(Items listed in a dataset)
========================================

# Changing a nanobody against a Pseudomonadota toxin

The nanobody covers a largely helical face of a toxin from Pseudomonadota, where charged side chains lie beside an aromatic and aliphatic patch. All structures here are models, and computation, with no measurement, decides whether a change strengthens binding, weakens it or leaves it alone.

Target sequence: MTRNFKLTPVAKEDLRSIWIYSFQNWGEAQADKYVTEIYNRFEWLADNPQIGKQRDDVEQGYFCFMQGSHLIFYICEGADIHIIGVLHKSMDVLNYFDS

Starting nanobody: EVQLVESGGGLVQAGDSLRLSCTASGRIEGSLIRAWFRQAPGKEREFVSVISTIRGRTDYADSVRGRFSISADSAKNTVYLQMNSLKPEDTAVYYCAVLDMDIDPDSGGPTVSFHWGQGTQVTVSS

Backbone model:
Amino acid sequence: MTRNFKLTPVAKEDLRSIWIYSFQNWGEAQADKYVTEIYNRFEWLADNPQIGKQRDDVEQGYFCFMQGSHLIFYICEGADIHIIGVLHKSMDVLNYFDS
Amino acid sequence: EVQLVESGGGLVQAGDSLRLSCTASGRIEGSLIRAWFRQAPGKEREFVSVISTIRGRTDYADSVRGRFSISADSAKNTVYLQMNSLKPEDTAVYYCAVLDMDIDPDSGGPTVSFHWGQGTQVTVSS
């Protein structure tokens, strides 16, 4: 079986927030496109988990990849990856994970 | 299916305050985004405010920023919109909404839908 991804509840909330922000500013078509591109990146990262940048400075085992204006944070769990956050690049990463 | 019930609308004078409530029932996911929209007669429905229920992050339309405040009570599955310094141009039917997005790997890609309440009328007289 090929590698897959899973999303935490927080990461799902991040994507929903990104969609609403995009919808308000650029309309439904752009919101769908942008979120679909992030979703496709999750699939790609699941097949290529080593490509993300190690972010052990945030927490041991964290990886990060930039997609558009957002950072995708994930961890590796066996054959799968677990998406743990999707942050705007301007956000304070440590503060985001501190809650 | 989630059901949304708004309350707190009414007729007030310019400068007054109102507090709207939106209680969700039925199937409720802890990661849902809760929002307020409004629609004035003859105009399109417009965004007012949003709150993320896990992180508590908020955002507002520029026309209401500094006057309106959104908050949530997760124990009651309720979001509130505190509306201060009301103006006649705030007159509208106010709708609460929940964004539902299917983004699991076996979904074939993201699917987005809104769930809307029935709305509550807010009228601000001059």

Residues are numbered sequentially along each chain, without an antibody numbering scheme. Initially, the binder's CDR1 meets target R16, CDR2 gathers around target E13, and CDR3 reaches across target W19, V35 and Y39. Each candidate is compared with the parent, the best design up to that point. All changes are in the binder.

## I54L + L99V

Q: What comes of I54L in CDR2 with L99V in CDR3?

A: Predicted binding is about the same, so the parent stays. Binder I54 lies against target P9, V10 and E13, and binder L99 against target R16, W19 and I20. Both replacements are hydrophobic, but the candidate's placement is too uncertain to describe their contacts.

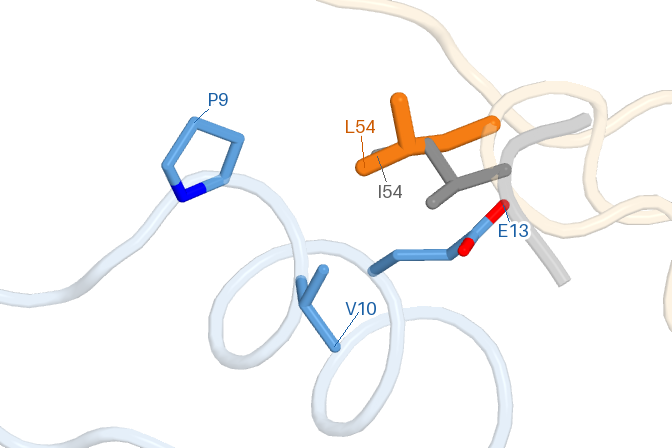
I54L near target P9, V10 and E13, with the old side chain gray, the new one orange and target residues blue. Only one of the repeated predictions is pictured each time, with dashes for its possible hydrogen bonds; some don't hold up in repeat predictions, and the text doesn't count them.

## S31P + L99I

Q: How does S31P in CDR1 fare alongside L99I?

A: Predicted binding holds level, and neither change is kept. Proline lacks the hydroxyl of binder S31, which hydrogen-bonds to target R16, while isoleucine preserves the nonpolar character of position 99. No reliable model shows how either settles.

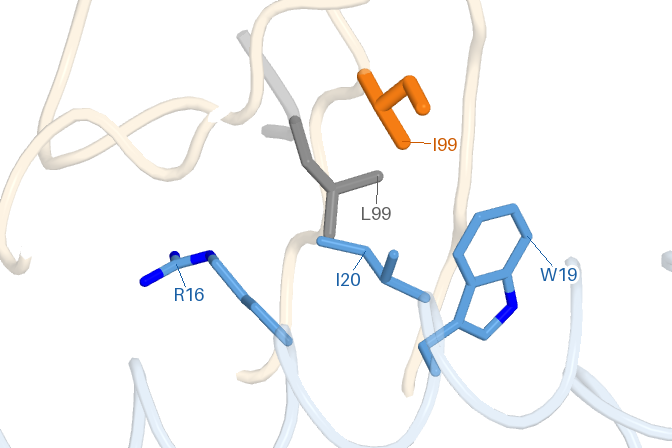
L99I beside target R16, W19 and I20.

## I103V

========================================

### INSTRUCTIONS FOR THE TASK
Output the data exactly as it appears. The pictures do not belong in it.

### TASK OUTPUT
# Changing a nanobody against a Pseudomonadota toxin

The nanobody covers a largely helical face of a toxin from Pseudomonadota, where charged side chains lie beside an aromatic and aliphatic patch. All structures here are models, and computation, with no measurement, decides whether a change strengthens binding, weakens it or leaves it alone.

Target sequence: MTRNFKLTPVAKEDLRSIWIYSFQNWGEAQADKYVTEIYNRFEWLADNPQIGKQRDDVEQGYFCFMQGSHLIFYICEGADIHIIGVLHKSMDVLNYFDS

Starting nanobody: EVQLVESGGGLVQAGDSLRLSCTASGRIEGSLIRAWFRQAPGKEREFVSVISTIRGRTDYADSVRGRFSISADSAKNTVYLQMNSLKPEDTAVYYCAVLDMDIDPDSGGPTVSFHWGQGTQVTVSS

Backbone model:
Amino acid sequence: MTRNFKLTPVAKEDLRSIWIYSFQNWGEAQADKYVTEIYNRFEWLADNPQIGKQRDDVEQGYFCFMQGSHLIFYICEGADIHIIGVLHKSMDVLNYFDS
Amino acid sequence: EVQLVESGGGLVQAGDSLRLSCTASGRIEGSLIRAWFRQAPGKEREFVSVISTIRGRTDYADSVRGRFSISADSAKNTVYLQMNSLKPEDTAVYYCAVLDMDIDPDSGGPTVSFHWGQGTQVTVSS
């Protein structure tokens, strides 16, 4: 079986927030496109988990990849990856994970 | 299916305050985004405010920023919109909404839908 991804509840909330922000500013078509591109990146990262940048400075085992204006944070769990956050690049990463 | 019930609308004078409530029932996911929209007669429905229920992050339309405040009570599955310094141009039917997005790997890609309440009328007289 090929590698897959899973999303935490927080990461799902991040994507929903990104969609609403995009919808308000650029309309439904752009919101769908942008979120679909992030979703496709999750699939790609699941097949290529080593490509993300190690972010052990945030927490041991964290990886990060930039997609558009957002950072995708994930961890590796066996054959799968677990998406743990999707942050705007301007956000304070440590503060985001501190809650 | 989630059901949304708004309350707190009414007729007030310019400068007054109102507090709207939106209680969700039925199937409720802890990661849902809760929002307020409004629609004035003859105009399109417009965004007012949003709150993320896990992180508590908020955002507002520029026309209401500094006057309106959104908050949530997760124990009651309720979001509130505190509306201060009301103006006649705030007159509208106010709708609460929940964004539902299917983004699991076996979904074939993201699917987005809104769930809307029935709305509550807010009228601000001059």

Residues are numbered sequentially along each chain, without an antibody numbering scheme. Initially, the binder's CDR1 meets target R16, CDR2 gathers around target E13, and CDR3 reaches across target W19, V35 and Y39. Each candidate is compared with the parent, the best design up to that point. All changes are in the binder.

## I54L + L99V

Q: What comes of I54L in CDR2 with L99V in CDR3?

A: Predicted binding is about the same, so the parent stays. Binder I54 lies against target P9, V10 and E13, and binder L99 against target R16, W19 and I20. Both replacements are hydrophobic, but the candidate's placement is too uncertain to describe their contacts.

I54L near target P9, V10 and E13, with the old side chain gray, the new one orange and target residues blue. Only one of the repeated predictions is pictured each time, with dashes for its possible hydrogen bonds; some don't hold up in repeat predictions, and the text doesn't count them.

## S31P + L99I

Q: How does S31P in CDR1 fare alongside L99I?

A: Predicted binding holds level, and neither change is kept. Proline lacks the hydroxyl of binder S31, which hydrogen-bonds to target R16, while isoleucine preserves the nonpolar character of position 99. No reliable model shows how either settles.

L99I beside target R16, W19 and I20.

## I103V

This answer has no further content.